INSTRUCTIONS FOR THE TASK =
Output the data below in full, character for character.

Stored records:
_____

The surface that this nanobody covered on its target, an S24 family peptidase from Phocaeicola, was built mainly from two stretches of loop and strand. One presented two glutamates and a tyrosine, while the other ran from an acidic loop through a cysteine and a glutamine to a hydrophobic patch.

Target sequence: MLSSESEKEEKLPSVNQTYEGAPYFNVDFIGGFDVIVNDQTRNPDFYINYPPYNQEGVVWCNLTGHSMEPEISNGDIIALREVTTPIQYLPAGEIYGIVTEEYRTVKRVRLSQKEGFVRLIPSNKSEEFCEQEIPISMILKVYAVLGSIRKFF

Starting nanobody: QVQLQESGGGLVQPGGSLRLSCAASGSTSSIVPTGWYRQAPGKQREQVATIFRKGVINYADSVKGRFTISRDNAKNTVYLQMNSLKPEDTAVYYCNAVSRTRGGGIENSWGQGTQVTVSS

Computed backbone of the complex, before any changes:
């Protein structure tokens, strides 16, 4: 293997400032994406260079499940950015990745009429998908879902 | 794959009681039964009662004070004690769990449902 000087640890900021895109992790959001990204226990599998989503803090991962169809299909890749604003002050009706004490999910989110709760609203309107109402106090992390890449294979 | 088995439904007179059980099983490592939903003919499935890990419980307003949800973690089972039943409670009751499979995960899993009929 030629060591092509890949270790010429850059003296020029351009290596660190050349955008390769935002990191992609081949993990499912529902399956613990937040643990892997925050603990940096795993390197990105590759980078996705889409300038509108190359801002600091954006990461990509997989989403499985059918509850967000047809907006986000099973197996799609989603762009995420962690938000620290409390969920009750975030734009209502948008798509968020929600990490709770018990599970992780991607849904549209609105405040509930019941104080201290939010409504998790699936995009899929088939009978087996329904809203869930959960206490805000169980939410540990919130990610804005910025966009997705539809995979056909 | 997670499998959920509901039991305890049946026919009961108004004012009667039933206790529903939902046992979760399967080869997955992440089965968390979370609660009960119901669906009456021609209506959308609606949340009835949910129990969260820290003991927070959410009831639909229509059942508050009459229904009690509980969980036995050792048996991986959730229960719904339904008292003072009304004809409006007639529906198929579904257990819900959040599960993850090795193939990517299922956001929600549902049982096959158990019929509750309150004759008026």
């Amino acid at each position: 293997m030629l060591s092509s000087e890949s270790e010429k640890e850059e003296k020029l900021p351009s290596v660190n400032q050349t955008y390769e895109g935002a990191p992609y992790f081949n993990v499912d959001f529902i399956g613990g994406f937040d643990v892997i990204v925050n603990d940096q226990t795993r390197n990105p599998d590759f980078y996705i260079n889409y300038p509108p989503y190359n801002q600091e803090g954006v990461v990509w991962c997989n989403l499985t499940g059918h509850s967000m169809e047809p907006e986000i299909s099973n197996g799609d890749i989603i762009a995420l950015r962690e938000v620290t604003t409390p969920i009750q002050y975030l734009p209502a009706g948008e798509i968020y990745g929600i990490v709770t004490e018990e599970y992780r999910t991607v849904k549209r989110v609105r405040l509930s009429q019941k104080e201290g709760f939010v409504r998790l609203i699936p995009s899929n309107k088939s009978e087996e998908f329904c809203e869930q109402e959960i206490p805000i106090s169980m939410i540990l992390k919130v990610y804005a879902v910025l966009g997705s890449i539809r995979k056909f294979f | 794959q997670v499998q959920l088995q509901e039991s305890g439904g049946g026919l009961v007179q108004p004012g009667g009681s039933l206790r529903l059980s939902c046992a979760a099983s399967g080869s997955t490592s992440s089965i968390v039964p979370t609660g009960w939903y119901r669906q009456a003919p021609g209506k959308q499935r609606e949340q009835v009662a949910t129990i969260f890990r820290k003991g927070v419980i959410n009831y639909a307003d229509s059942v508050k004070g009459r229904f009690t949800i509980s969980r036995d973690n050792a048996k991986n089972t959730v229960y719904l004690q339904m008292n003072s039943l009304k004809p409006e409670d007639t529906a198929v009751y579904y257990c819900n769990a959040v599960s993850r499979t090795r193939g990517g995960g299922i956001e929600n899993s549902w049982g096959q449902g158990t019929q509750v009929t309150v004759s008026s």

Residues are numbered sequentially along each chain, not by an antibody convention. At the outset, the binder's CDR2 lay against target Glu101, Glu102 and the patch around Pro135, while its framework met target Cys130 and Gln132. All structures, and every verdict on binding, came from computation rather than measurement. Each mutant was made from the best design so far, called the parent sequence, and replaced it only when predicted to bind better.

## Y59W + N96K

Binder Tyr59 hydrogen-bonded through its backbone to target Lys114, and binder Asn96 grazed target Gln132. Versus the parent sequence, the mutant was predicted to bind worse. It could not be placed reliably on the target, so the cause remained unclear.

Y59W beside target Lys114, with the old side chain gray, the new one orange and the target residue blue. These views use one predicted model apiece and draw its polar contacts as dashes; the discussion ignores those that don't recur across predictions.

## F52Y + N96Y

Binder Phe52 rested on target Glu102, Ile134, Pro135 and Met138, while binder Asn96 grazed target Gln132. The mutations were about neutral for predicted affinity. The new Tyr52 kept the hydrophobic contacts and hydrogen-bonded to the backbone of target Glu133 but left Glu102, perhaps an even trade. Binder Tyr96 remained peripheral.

_____

WORKED SOLUTION =
The surface that this nanobody covered on its target, an S24 family peptidase from Phocaeicola, was built mainly from two stretches of loop and strand. One presented two glutamates and a tyrosine, while the other ran from an acidic loop through a cysteine and a glutamine to a hydrophobic patch.

Target sequence: MLSSESEKEEKLPSVNQTYEGAPYFNVDFIGGFDVIVNDQTRNPDFYINYPPYNQEGVVWCNLTGHSMEPEISNGDIIALREVTTPIQYLPAGEIYGIVTEEYRTVKRVRLSQKEGFVRLIPSNKSEEFCEQEIPISMILKVYAVLGSIRKFF

Starting nanobody: QVQLQESGGGLVQPGGSLRLSCAASGSTSSIVPTGWYRQAPGKQREQVATIFRKGVINYADSVKGRFTISRDNAKNTVYLQMNSLKPEDTAVYYCNAVSRTRGGGIENSWGQGTQVTVSS

Computed backbone of the complex, before any changes:
């Protein structure tokens, strides 16, 4: 293997400032994406260079499940950015990745009429998908879902 | 794959009681039964009662004070004690769990449902 000087640890900021895109992790959001990204226990599998989503803090991962169809299909890749604003002050009706004490999910989110709760609203309107109402106090992390890449294979 | 088995439904007179059980099983490592939903003919499935890990419980307003949800973690089972039943409670009751499979995960899993009929 030629060591092509890949270790010429850059003296020029351009290596660190050349955008390769935002990191992609081949993990499912529902399956613990937040643990892997925050603990940096795993390197990105590759980078996705889409300038509108190359801002600091954006990461990509997989989403499985059918509850967000047809907006986000099973197996799609989603762009995420962690938000620290409390969920009750975030734009209502948008798509968020929600990490709770018990599970992780991607849904549209609105405040509930019941104080201290939010409504998790699936995009899929088939009978087996329904809203869930959960206490805000169980939410540990919130990610804005910025966009997705539809995979056909 | 997670499998959920509901039991305890049946026919009961108004004012009667039933206790529903939902046992979760399967080869997955992440089965968390979370609660009960119901669906009456021609209506959308609606949340009835949910129990969260820290003991927070959410009831639909229509059942508050009459229904009690509980969980036995050792048996991986959730229960719904339904008292003072009304004809409006007639529906198929579904257990819900959040599960993850090795193939990517299922956001929600549902049982096959158990019929509750309150004759008026």
């Amino acid at each position: 293997m030629l060591s092509s000087e890949s270790e010429k640890e850059e003296k020029l900021p351009s290596v660190n400032q050349t955008y390769e895109g935002a990191p992609y992790f081949n993990v499912d959001f529902i399956g613990g994406f937040d643990v892997i990204v925050n603990d940096q226990t795993r390197n990105p599998d590759f980078y996705i260079n889409y300038p509108p989503y190359n801002q600091e803090g954006v990461v990509w991962c997989n989403l499985t499940g059918h509850s967000m169809e047809p907006e986000i299909s099973n197996g799609d890749i989603i762009a995420l950015r962690e938000v620290t604003t409390p969920i009750q002050y975030l734009p209502a009706g948008e798509i968020y990745g929600i990490v709770t004490e018990e599970y992780r999910t991607v849904k549209r989110v609105r405040l509930s009429q019941k104080e201290g709760f939010v409504r998790l609203i699936p995009s899929n309107k088939s009978e087996e998908f329904c809203e869930q109402e959960i206490p805000i106090s169980m939410i540990l992390k919130v990610y804005a879902v910025l966009g997705s890449i539809r995979k056909f294979f | 794959q997670v499998q959920l088995q509901e039991s305890g439904g049946g026919l009961v007179q108004p004012g009667g009681s039933l206790r529903l059980s939902c046992a979760a099983s399967g080869s997955t490592s992440s089965i968390v039964p979370t609660g009960w939903y119901r669906q009456a003919p021609g209506k959308q499935r609606e949340q009835v009662a949910t129990i969260f890990r820290k003991g927070v419980i959410n009831y639909a307003d229509s059942v508050k004070g009459r229904f009690t949800i509980s969980r036995d973690n050792a048996k991986n089972t959730v229960y719904l004690q339904m008292n003072s039943l009304k004809p409006e409670d007639t529906a198929v009751y579904y257990c819900n769990a959040v599960s993850r499979t090795r193939g990517g995960g299922i956001e929600n899993s549902w049982g096959q449902g158990t019929q509750v009929t309150v004759s008026s």

Residues are numbered sequentially along each chain, not by an antibody convention. At the outset, the binder's CDR2 lay against target Glu101, Glu102 and the patch around Pro135, while its framework met target Cys130 and Gln132. All structures, and every verdict on binding, came from computation rather than measurement. Each mutant was made from the best design so far, called the parent sequence, and replaced it only when predicted to bind better.

## Y59W + N96K

Binder Tyr59 hydrogen-bonded through its backbone to target Lys114, and binder Asn96 grazed target Gln132. Versus the parent sequence, the mutant was predicted to bind worse. It could not be placed reliably on the target, so the cause remained unclear.

Y59W beside target Lys114, with the old side chain gray, the new one orange and the target residue blue. These views use one predicted model apiece and draw its polar contacts as dashes; the discussion ignores those that don't recur across predictions.

## F52Y + N96Y

Binder Phe52 rested on target Glu102, Ile134, Pro135 and Met138, while binder Asn96 grazed target Gln132. The mutations were about neutral for predicted affinity. The new Tyr52 kept the hydrophobic contacts and hydrogen-bonded to the backbone of target Glu133 but left Glu102, perhaps an even trade. Binder Tyr96 remained peripheral.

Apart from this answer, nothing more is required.